In 1883, the church was repaired, slave gallery removed and a vestibule added. The church’s appearance changed dramatically in the winter of 1922-23 when the building was rebricked with cream brick, the bell tower removed and the front Federal pediment added. Other upgrades at that time included installing electric lights and the first memorial stained glass windows. The church is the city’s oldest building that has been continuously used for the purpose for which it was built.

Fort Cumming

Fort Cumming was a stockade that housed Cherokee Indians before their removal on the Trail of Tears. Nothing remains of the fort.

On December 29, 1835, at New Echota, the capital of the Cherokee Nation, some of the Cherokee leaders signed a treaty with the U.S. government agreeing to the removal of all Cherokees to the West. The Native Americans who signed the treaty also agreed to relinquish all Cherokee lands east of the Mississippi River.

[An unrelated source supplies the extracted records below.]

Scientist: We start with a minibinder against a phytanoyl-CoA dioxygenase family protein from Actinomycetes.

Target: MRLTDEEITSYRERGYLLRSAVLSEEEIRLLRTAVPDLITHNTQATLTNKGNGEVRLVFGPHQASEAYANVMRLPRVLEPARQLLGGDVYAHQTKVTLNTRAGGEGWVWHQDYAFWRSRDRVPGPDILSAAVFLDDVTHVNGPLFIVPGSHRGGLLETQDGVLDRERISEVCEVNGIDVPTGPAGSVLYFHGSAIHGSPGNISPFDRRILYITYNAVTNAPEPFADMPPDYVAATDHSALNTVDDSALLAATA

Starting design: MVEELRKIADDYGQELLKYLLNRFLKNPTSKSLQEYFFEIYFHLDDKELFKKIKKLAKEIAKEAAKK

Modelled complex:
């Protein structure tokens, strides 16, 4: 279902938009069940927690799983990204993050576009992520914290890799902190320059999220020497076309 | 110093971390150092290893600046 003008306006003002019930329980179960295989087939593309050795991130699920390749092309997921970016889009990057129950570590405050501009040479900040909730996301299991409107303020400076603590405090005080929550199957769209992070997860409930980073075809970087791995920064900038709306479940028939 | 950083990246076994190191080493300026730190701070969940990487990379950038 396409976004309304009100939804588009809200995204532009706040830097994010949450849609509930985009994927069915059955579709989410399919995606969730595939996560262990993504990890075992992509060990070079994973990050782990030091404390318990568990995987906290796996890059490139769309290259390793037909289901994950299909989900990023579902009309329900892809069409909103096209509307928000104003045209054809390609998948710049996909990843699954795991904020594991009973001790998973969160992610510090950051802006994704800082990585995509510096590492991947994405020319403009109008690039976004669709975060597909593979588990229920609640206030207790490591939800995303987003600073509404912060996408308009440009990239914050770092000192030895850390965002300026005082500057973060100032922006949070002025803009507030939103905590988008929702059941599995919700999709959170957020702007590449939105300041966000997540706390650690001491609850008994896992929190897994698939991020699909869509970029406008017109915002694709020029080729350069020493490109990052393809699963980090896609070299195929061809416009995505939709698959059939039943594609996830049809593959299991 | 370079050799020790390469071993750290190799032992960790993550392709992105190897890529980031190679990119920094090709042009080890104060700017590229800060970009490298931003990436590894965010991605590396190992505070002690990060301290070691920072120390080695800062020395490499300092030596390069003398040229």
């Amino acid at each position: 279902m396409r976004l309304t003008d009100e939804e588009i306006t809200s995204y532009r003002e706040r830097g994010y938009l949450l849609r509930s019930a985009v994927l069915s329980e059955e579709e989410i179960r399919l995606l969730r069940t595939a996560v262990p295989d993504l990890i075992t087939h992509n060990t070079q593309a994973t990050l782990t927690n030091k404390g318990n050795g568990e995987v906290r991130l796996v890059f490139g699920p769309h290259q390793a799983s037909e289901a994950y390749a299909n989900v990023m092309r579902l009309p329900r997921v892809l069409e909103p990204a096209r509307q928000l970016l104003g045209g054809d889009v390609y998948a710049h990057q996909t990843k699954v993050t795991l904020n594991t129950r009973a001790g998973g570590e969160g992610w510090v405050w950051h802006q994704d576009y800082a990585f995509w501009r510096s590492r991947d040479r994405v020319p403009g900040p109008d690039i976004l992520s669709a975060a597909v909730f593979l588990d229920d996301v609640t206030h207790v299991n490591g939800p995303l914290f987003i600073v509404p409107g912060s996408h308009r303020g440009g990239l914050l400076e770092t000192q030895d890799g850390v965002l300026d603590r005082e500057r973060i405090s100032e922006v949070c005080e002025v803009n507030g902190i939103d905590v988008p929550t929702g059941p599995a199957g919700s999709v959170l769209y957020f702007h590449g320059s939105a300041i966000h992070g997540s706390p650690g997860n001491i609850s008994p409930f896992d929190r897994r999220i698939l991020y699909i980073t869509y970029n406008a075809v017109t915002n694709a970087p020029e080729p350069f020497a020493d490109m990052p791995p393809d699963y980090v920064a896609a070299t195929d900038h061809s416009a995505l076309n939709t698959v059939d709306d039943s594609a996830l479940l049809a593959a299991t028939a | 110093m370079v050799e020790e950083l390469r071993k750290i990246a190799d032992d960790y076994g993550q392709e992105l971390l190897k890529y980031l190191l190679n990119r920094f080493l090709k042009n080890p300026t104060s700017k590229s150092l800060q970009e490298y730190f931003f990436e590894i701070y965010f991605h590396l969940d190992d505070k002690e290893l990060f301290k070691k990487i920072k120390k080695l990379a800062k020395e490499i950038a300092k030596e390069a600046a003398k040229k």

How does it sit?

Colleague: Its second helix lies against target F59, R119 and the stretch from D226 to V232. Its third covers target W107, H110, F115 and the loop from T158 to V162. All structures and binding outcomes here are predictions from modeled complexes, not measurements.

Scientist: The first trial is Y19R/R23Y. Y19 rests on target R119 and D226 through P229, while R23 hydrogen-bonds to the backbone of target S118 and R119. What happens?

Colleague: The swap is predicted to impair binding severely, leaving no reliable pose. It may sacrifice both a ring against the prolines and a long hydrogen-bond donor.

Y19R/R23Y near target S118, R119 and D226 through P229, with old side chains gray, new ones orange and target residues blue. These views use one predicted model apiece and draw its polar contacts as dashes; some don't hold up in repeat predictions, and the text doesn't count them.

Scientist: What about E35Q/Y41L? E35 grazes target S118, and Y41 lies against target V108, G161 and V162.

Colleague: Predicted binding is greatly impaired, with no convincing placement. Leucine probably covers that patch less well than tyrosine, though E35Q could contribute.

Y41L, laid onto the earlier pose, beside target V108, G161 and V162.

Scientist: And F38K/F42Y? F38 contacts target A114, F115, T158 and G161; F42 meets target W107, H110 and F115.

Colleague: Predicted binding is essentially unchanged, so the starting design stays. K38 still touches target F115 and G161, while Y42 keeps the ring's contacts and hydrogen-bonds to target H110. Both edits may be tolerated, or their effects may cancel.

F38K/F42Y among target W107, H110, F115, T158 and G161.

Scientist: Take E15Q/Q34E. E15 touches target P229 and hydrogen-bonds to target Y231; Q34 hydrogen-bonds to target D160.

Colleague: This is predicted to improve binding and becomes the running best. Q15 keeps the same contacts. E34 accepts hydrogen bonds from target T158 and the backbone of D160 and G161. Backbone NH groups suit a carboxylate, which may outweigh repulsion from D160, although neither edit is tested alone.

The U.S. Senate ratified the treaty on May 23, 1836, and the Cherokees were given two years to leave Georgia. Many Cherokees did not recognize the New Echota Treaty and refused to leave their homes. Gen. Winfield Scott was charged with gathering together the Cherokees and removing them from Southeast.

Stockades were built to house the Cherokees until they could be removed to the West. Fort Cumming in LaFayette was one of those stockades. Capt. Samuel Farris and a company of Georgia volunteers guarded the Cherokees until their removal. The fort is believed to have housed about 500 men, women and children. It was built in 1836 and named for David B. Cumming, a Methodist minister and missionary to the Cherokees.

The fort was a large enclosure of upright logs with a rifle tower in each corner. No photos or drawings of the structure have been found. The stockade with block house was built on a hill just above the area now known as Big Spring. Today the site is near the west end of Indiana Avenue.